Das Verhältnis zwischen Karl Siebrecht und seinem Schwiegervater war nicht gut, aber es war erträglich geworden. Sie nannten sich weiter »Sie«, der Verkehrston blieb kühl, aber feindliche Worte wurden nicht gewechselt. Geschäftlich sahen sich die beiden nicht selten, und geschäftlich kamen sie recht gut miteinander aus, seitdem Karl Siebrecht vor nun fast sechs Jahren in der Frage der Leerkilometer geklagt und gesiegt hatte. Seitdem war Herr Eich vorsichtiger geworden. Siebrecht war sich klar darüber, daß der Vertrag schon wieder den veränderten Zeitverhältnissen nicht mehr entsprach. Es wurde nicht annähernd mehr soviel verdient wie früher, die Steuern und Lasten waren gestiegen, die Prozentsätze, die er abführen mußte, waren zu hoch. Aber sein Schwiegervater sprach immer häufiger von seiner Pensionierung, er war jetzt wirklich alt und müde geworden. Siebrecht hätte die Vertragsänderungen lieber mit seinem Nachfolger bei der Eisenbahndirektion, die nun längst eine Reichsbahndirektion geworden war, besprochen.

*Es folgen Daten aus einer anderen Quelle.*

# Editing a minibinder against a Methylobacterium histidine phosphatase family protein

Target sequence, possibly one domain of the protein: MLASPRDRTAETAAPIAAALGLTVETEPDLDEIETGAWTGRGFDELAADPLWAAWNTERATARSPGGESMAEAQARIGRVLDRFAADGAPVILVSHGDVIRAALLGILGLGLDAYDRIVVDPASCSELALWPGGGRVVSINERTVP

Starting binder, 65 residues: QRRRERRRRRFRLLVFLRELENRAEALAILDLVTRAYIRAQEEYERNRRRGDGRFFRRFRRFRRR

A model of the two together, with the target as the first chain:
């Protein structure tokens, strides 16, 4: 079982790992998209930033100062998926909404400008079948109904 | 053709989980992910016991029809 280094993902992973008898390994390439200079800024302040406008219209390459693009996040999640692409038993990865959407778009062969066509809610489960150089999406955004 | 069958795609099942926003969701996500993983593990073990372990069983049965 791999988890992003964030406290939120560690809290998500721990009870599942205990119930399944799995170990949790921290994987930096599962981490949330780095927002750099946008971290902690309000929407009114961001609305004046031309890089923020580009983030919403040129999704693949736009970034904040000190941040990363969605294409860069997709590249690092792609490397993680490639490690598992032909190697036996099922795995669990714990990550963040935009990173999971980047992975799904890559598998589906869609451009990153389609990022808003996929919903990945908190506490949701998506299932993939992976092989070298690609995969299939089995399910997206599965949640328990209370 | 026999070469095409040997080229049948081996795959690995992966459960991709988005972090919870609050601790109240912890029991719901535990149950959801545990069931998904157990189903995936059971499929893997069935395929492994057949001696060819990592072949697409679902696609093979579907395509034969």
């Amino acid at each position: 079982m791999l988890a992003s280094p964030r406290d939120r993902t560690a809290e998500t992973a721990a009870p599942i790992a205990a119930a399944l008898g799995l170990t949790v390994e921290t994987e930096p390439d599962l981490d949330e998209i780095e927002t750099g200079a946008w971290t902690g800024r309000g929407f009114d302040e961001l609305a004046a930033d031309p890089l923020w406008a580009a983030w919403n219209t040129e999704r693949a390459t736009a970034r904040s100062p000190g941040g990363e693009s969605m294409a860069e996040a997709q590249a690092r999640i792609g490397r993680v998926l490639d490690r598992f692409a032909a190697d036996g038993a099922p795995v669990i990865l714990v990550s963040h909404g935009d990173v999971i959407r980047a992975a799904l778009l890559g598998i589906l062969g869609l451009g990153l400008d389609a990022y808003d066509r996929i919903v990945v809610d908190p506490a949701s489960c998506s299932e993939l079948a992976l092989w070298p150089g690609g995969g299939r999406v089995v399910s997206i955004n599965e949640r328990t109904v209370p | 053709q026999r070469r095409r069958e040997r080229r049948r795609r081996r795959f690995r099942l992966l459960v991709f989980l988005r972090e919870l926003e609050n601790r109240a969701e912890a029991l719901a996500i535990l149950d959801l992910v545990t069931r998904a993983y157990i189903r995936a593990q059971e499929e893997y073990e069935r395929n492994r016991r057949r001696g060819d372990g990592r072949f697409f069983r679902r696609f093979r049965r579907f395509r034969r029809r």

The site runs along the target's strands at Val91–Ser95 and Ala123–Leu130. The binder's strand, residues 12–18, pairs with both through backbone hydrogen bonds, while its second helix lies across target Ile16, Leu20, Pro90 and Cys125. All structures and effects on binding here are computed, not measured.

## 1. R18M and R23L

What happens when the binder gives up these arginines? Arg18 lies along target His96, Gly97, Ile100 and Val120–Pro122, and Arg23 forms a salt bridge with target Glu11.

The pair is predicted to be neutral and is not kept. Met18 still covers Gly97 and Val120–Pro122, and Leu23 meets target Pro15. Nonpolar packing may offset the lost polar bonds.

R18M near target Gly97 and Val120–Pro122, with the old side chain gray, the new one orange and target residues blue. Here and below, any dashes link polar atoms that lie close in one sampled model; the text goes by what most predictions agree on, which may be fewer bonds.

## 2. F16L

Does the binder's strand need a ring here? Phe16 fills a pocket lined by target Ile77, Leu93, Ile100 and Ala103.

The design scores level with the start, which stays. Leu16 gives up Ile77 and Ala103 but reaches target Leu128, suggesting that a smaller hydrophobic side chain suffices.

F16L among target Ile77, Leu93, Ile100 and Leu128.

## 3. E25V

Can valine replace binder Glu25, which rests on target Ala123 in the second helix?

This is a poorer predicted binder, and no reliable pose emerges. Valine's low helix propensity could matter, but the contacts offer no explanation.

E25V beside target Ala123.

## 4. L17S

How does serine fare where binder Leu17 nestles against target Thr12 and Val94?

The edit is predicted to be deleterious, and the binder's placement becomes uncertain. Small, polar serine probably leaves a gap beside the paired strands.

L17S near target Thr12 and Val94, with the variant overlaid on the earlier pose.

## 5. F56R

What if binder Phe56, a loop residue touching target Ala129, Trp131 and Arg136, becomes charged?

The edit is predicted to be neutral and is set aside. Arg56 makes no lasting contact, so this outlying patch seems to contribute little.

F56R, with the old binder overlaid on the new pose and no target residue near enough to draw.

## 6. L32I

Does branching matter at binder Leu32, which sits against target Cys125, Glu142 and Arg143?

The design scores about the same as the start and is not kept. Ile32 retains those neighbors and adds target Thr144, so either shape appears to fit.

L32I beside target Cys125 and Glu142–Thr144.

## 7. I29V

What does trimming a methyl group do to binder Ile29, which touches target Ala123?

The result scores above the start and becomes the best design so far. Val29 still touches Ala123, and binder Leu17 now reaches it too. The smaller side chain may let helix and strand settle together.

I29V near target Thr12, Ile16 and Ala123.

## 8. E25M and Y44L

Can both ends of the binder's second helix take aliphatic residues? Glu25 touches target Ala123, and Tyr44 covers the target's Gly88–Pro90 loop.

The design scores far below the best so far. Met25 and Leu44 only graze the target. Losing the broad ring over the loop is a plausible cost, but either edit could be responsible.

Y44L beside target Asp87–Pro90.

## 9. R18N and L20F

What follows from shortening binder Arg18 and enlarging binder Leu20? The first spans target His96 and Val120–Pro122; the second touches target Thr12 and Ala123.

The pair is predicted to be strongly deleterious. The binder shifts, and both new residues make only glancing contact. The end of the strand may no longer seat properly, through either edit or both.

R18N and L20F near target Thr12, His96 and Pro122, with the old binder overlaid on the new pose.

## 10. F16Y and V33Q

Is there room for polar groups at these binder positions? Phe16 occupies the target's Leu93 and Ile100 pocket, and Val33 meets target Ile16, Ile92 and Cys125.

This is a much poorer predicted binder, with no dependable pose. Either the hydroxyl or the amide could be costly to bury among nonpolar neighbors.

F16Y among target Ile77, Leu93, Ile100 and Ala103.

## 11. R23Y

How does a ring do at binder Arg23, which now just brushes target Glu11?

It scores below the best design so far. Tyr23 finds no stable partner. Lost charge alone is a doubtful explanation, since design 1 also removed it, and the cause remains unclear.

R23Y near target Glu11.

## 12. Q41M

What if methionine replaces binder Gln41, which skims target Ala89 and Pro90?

Karl Siebrecht lebte im Grunde ein sehr einsames Leben, viele Abende saß er allein in dem großen Haus. Es kamen immer wieder wundervolle Stunden mit Hertha, aber es waren doch nur Stunden. Wie er es sich gedacht hatte, blieben die Gastzimmer im Haus unbenutzt. Manchmal, sehr selten, kam der Rittmeister. Seltener noch traf er die junge Frau an, und nie wieder erlebten sie eine so beschwingte Stunde wie jene erste bei Horcher. Meist saßen die beiden Freunde allein, tranken langsam ein Glas Wein und sprachen in großen Pausen miteinander. Manchmal konnte es den Rittmeister dann wohl ankommen, den Freund ein wenig zu necken. »Nun«, sagte er dann wohl, »wie steht es mit der Eroberung Berlins? Ist sie nun abgeschlossen, oder sind noch einige Bastionen zu nehmen? Wie fühlt man sich, wenn man sein Ziel erreicht hat?«
»Im Moment ein wenig öde und leer«, antwortete Karl Siebrecht und sah in sein Weinglas. Noch immer funkelte das Licht im Wein rubinfarben, aber es lockte nicht mehr, es bezauberte nicht mehr ...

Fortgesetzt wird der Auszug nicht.